Justice Secretary Humza Yousaf. (Will give priority to islamic interests).
In Norway there is a saying that you do not set a goat to guard a sack of oats. "sette bukken til å passe havresekken". fox guarding the hen house.

Scottish "Nationalists" banning the free speech of Scots people ! - from the , er "Scotsman" Humza Yousef.

The Scots and Irish used to be fiercely nationalist, but I guess that applied only against British rule. They seem to be cheerfully giving away their nations now.

.....“stirring up hatred” based on “age, disability, race, religion, sexual orientation, transgender identity and variations in sex characteristics.”.....
Discrimination does not have to be hatred, it can be a normal and healthy reaction to a threat against your wellbeing.
These laws are a means to avoid facing up to the very real threat of Muslim immigration and the growth of Islamic power.

-“Stirring up of hatred can contribute to a social atmosphere in which discrimination is accepted as normal,” Yousaf said. “Our legislation, if passed, would offer greater protection for those who experience this kind of behaviour."-
Discrimination is the only means the Nation has to protect its integrity. The laws of political correctness spell the doom of any nation.
How can you ban Hatred ?

The Islamic use of our open society and non-discriminatory institutions to take over our society, control our speech and ultimately suppress our entire non-Muslim culture - is so transparent, yet the Lefties and progressives don't see it and still cling blindly to their fantasy conceptions of 'the other'. 

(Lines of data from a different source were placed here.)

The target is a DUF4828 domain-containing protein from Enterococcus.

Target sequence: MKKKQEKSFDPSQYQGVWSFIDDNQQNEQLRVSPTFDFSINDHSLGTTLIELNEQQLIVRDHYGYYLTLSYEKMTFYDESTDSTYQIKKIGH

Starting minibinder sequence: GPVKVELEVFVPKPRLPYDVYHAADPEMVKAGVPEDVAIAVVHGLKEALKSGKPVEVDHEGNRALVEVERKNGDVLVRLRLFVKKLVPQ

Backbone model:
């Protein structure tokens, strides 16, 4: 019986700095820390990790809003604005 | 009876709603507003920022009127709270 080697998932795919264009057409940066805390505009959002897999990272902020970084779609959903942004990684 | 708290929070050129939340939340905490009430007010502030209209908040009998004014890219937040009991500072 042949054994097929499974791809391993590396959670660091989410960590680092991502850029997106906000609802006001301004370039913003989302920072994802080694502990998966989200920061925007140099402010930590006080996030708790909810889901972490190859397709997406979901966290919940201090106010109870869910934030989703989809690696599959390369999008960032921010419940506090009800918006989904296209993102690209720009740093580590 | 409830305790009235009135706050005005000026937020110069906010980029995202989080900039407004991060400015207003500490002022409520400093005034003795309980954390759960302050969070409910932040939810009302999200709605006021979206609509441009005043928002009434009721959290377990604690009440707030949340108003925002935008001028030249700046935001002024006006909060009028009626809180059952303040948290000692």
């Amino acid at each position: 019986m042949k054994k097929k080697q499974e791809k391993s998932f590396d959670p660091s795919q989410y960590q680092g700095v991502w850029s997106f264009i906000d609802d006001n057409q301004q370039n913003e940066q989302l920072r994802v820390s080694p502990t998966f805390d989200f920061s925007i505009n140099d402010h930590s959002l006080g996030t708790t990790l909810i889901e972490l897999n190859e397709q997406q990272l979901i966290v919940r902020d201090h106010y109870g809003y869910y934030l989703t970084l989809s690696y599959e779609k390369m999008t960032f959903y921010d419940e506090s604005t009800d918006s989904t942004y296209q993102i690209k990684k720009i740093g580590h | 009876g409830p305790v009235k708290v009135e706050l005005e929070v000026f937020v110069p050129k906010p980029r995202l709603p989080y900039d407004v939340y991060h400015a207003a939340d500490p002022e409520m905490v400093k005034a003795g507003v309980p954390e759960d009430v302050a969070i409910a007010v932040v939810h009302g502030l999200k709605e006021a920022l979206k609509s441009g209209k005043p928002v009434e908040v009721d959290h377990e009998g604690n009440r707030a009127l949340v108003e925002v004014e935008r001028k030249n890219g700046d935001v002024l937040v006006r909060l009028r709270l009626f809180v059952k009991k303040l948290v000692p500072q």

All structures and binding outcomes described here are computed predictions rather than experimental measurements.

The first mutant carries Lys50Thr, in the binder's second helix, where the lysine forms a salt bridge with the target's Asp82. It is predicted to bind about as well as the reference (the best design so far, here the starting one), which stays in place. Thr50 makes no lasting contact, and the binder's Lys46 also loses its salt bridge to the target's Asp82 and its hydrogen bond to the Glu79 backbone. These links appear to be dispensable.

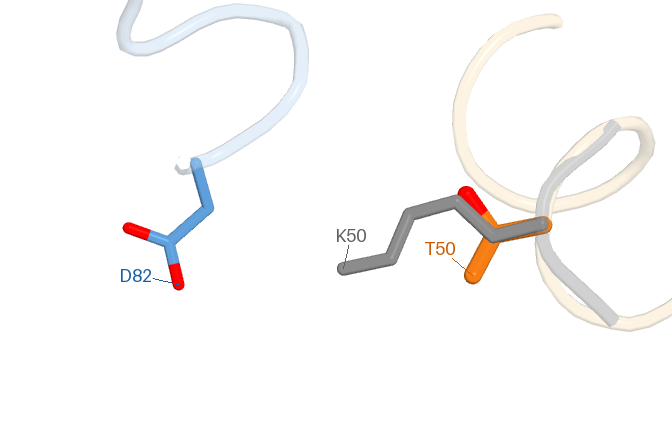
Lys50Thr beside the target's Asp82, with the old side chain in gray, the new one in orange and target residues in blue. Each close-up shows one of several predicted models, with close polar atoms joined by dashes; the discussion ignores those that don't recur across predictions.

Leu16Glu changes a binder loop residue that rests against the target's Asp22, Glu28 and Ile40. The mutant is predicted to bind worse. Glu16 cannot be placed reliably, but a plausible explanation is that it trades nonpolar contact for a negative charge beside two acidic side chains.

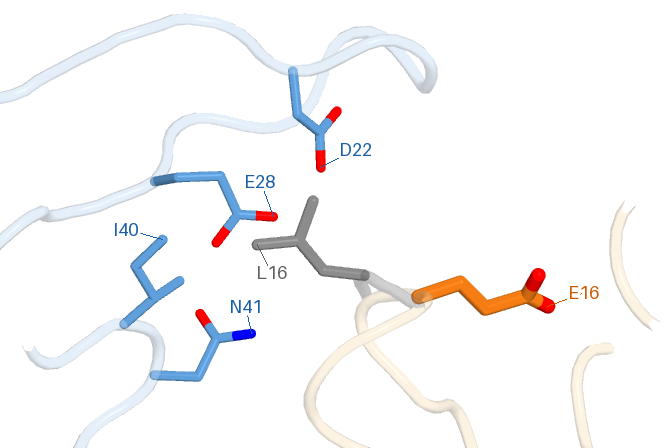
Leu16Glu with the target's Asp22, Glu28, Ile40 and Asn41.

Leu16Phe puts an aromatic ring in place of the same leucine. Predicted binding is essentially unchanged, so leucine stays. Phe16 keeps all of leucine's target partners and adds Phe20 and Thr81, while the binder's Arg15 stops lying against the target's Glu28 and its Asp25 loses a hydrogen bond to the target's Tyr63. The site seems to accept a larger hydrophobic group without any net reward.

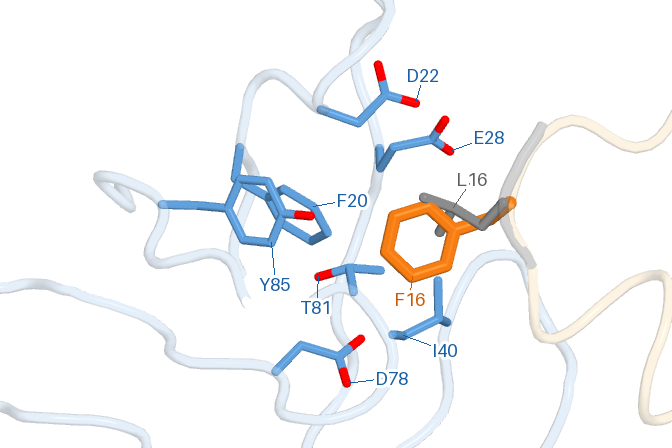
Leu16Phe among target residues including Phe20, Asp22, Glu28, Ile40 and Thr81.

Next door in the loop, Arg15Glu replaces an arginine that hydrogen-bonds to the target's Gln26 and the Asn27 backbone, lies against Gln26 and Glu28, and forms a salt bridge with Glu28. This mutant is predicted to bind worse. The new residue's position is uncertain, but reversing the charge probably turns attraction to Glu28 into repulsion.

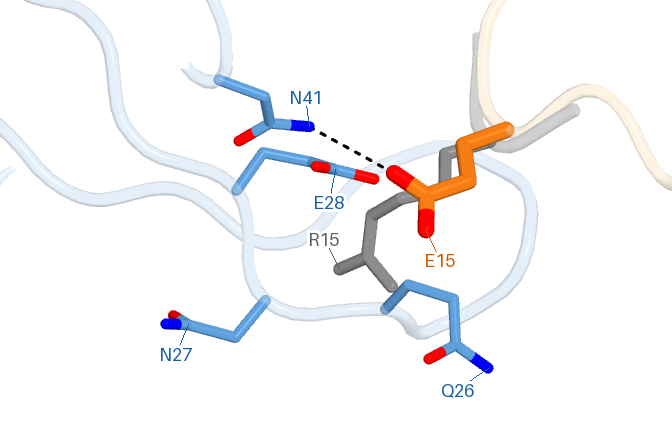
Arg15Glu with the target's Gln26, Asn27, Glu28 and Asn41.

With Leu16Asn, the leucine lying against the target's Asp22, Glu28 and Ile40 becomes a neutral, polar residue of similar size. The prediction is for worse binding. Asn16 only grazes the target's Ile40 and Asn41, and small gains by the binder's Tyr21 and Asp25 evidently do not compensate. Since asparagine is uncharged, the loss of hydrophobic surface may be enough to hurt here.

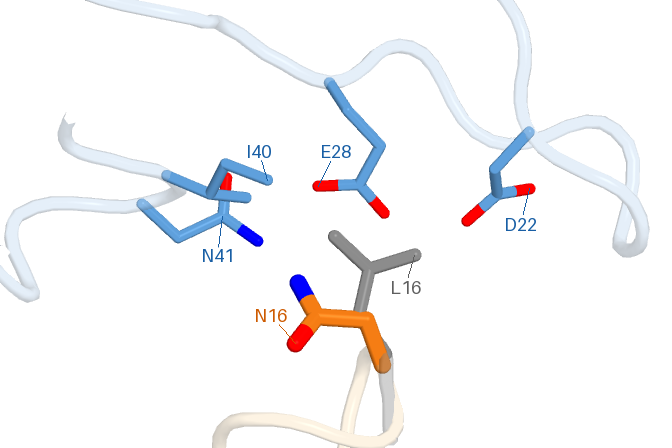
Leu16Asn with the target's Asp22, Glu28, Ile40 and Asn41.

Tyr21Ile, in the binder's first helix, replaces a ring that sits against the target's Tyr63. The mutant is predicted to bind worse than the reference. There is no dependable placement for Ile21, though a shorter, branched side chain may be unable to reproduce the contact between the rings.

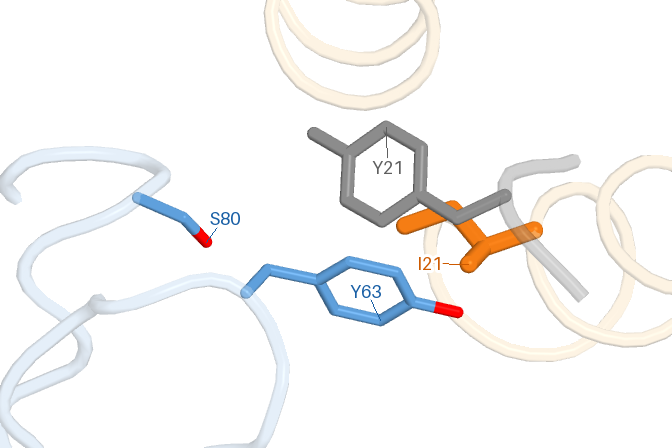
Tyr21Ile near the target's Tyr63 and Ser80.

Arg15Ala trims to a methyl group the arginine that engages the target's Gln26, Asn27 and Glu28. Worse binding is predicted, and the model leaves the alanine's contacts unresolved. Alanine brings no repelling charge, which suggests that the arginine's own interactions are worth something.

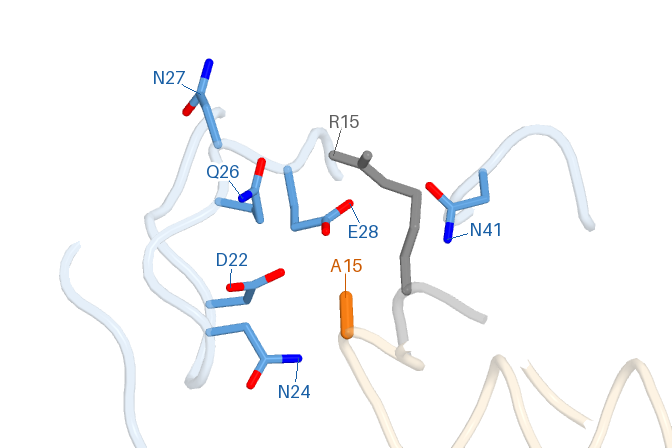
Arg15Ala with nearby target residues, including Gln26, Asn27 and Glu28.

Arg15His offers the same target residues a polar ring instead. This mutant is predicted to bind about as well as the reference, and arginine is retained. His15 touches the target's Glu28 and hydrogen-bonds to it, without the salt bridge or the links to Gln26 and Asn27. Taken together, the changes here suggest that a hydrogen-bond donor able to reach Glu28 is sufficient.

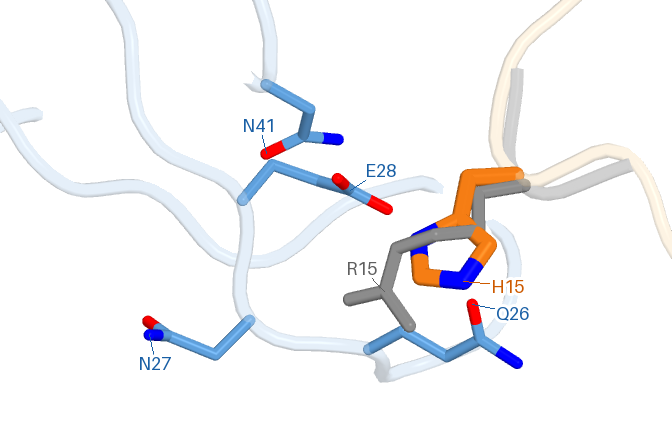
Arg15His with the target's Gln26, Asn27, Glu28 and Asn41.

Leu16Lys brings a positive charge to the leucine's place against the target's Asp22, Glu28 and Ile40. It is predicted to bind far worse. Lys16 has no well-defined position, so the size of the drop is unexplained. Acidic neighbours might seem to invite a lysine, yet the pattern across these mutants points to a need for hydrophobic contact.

Humza Yousaf wearing a tartan tie, what's that supposed to mean ?  He can never be a Scot any more than I can call myself Norwegian. I regard anyone calling themselves English without the DNA to prove it an insult to my ancestors.
"...see actors and directors prosecuted if a play they perform is considered to contain a hate crime." -They already get punished if the cast of a production does not have a diverse cast. All white casts are seldom these days. Pieces that are not multi-ethnic are already condemned as hate-crimes.
I really do hate religion, so lock me away.
‘stirring up hatred’ -premeditated hatred LOL
"....the 2006 Racial and Religious Hatred Act, which made it a crime to ‘stir up religious hatred’ in England and Wales" -why are all of the Imams not in prison ?
".....behaving in ‘a threatening, abusive or insulting manner’ towards a native Briton is unlikely to get anyone prosecuted.
‘Islam is a terrorist religion’, -is a simple statement of fact not a hate-crime.
A lot of hatred has been spewed out from the pulpets of Christian churches.
"Facebook describes the urgent need for AI that can identify “hateful memes” thusly: “In order for AI to become a more effective tool for detecting hate speech, it must be able to understand content the way people do: holistically. "
"In related news, Facebook recently appointed a left-wing activist who insulted the President of the United States’ 14-year-old son for his first name to its “Supreme Court” Oversight Board, which will be in charge of deciding what content will be removed from the platform."
People like Zuckerberg, Geldof and the like really believe that they are a force for good in this world. What they are really doing is showing their lack of character. The whole purpose of their being is to be faultless. They are in reality just boring moralists and despots.
They have no faith in the ability of people to choose good of their own accord, that they have to be forced to be good. You cannot force an evil person to be good. Most people, left alone, just want to behave decently anyway. And they want to control their own lives.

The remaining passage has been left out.